Ironically, this puts him out of step with contemporary public schools and many of his fellow teachers who practice highly structured, prescribed, force-based but theoretically “fun,” grade-skewed methods. His principal, a Latina who gets the big picture, protects him from bad evaluations but cannot prevent his ostracism by jealous fellow teachers. Rafe himself says that his students sort into three groups: those who will learn no matter what the circumstances, those who are group-guided and will follow those leaders, and those who don’t care to learn or just can’t, but who will not be discipline problems if they see the group would scorn them.

The content of what he teaches is entirely traditional with one exception: guitars everywhere all the time, including rock n’ roll “sound tracks” for Shakespeare.
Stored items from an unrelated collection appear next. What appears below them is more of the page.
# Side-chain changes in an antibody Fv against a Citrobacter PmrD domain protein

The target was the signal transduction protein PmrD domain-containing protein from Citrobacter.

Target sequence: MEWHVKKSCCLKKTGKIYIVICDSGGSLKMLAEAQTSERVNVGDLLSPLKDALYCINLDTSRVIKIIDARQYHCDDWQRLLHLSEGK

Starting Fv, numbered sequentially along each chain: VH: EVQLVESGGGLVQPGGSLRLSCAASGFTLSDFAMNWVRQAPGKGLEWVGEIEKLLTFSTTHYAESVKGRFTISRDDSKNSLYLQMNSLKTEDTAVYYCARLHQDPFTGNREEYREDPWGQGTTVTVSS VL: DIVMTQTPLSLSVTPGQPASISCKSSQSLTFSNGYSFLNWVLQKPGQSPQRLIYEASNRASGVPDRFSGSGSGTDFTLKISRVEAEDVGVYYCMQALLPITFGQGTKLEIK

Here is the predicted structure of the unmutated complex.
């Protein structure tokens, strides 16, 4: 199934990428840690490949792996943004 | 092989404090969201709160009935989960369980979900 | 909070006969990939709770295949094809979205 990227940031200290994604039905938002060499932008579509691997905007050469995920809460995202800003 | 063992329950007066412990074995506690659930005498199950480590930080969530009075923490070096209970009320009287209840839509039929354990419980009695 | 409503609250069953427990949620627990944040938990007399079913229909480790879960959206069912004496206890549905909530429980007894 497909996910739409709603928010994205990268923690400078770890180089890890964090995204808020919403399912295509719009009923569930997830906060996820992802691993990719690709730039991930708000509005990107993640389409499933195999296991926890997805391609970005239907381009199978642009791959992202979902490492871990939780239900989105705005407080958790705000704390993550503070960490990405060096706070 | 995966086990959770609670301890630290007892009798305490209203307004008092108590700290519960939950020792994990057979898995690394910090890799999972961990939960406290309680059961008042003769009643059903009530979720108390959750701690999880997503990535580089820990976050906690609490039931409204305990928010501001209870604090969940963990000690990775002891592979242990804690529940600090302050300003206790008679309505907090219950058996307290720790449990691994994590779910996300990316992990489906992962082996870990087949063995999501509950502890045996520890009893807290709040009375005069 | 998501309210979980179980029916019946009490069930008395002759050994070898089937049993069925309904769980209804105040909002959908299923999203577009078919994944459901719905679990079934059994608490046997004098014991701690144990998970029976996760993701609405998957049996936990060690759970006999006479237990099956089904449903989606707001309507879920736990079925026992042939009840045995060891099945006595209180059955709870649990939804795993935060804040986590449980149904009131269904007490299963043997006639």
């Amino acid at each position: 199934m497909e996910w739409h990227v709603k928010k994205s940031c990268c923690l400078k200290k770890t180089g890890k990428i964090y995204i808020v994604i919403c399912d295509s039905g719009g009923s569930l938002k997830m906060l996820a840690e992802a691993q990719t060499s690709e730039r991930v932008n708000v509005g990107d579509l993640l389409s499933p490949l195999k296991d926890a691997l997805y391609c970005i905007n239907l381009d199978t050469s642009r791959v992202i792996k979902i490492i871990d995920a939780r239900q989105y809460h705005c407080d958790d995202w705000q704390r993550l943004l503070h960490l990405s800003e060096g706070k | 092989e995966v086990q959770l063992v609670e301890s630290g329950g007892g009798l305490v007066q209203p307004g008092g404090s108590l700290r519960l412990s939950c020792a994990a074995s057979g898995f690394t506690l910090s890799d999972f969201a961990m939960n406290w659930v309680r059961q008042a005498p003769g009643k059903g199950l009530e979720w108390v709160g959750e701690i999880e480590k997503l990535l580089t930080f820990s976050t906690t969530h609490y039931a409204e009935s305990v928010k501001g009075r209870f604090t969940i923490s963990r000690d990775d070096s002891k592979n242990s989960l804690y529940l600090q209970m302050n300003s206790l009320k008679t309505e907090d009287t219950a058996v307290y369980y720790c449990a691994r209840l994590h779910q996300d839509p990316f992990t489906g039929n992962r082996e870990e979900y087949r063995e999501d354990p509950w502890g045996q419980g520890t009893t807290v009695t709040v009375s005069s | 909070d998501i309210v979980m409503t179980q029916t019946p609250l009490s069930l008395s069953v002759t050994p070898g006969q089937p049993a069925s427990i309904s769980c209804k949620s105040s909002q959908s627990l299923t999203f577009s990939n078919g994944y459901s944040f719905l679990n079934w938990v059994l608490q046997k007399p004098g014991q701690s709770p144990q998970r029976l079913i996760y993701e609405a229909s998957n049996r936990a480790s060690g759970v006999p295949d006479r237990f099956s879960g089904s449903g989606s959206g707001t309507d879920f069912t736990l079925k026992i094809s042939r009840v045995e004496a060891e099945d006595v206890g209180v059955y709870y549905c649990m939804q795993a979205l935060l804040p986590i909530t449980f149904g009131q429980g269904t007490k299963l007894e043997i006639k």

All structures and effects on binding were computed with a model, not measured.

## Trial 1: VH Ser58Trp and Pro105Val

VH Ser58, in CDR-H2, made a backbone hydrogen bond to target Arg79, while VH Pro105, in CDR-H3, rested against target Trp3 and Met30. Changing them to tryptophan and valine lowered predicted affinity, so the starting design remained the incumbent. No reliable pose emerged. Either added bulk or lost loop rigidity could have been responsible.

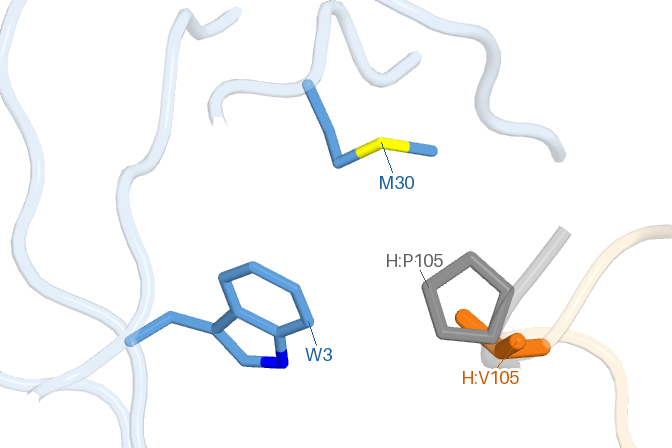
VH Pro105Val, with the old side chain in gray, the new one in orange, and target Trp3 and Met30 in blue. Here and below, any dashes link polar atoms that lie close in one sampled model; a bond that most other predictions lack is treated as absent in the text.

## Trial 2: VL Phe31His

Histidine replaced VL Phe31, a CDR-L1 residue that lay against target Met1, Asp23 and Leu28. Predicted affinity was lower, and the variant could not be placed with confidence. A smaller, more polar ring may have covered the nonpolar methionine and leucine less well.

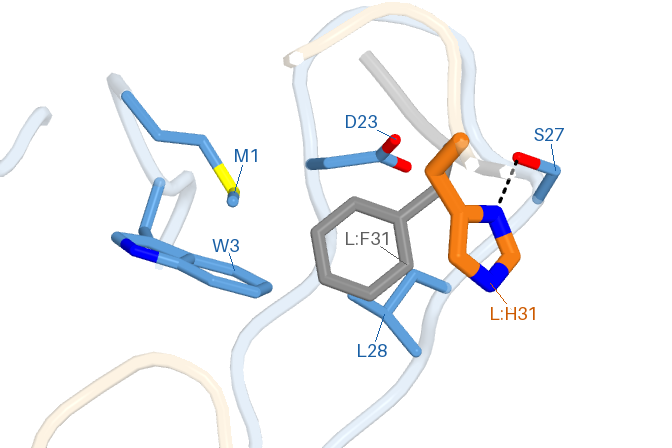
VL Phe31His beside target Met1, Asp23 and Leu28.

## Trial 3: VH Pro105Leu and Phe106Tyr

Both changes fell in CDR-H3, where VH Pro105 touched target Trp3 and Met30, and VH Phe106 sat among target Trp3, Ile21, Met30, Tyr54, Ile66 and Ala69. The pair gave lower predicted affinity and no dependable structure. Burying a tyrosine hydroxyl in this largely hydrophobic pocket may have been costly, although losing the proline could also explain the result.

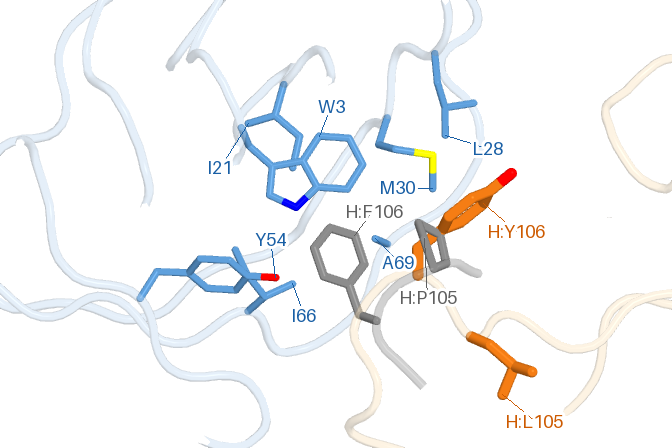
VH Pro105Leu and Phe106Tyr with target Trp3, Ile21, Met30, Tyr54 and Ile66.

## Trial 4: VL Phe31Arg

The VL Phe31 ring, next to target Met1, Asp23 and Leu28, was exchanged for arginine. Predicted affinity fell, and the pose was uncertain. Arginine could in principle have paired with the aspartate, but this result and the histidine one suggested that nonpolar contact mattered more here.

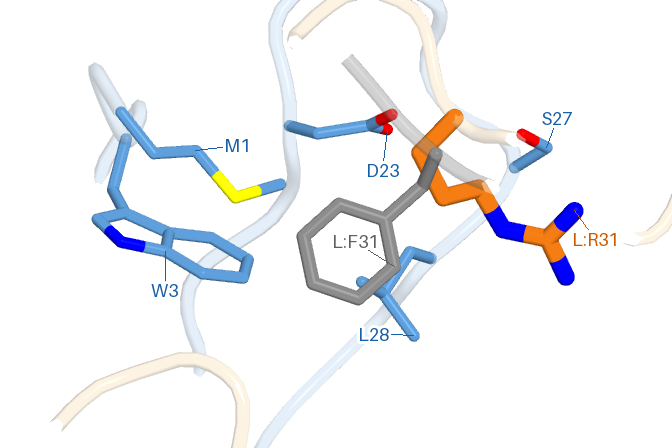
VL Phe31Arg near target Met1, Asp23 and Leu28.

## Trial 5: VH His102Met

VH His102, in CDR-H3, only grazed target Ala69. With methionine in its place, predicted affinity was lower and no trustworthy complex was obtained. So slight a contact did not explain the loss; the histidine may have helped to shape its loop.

It is striking to me that this is also true of the Blackfeet Immersion School in Browning and Barrus’ Cinematheque in Amsterdam. It means something about brain development. Since music is related to math, it seems a good omen. Also, rock n’ roll appears to be a global given: most young people and many older people respond to it viscerally.

Rafe Esquith
knows his Shakespeare down to his very core, and because he is in LA, he can bring in acting luminaries like Ian McKellan and Michael York to give the class a sense of significance and belonging. The youngsters deliver their memorized speeches with eloquence and precision a Hollywood actor can only admire. They understand deeply what they are saying. In fact, when Rafe -- looking them in the eye in a way only trust-based teaching will bear -- explains Hamlet’s choices, several of the children weep, welling up with emotional intensity. They recognize the dilemmas.

So now I’ll double back. On one level Obama and Jindal were sort of set up to be equivalent race cards: brown golliwog wonks that the beefy red-faced politicians and CEO’s behind the scenes hope will become a puppet show that entertains American voters while the power-brokers continue their raids and hoarding. They would treat Rafe’s class as a one-off phenomenon, a curiosity, the way they’d like to treat Obama/Jindal. They have not paid attention to Shakespeare or they would understand the plate tectonic shift of the conversation. They had better start reading Confucius.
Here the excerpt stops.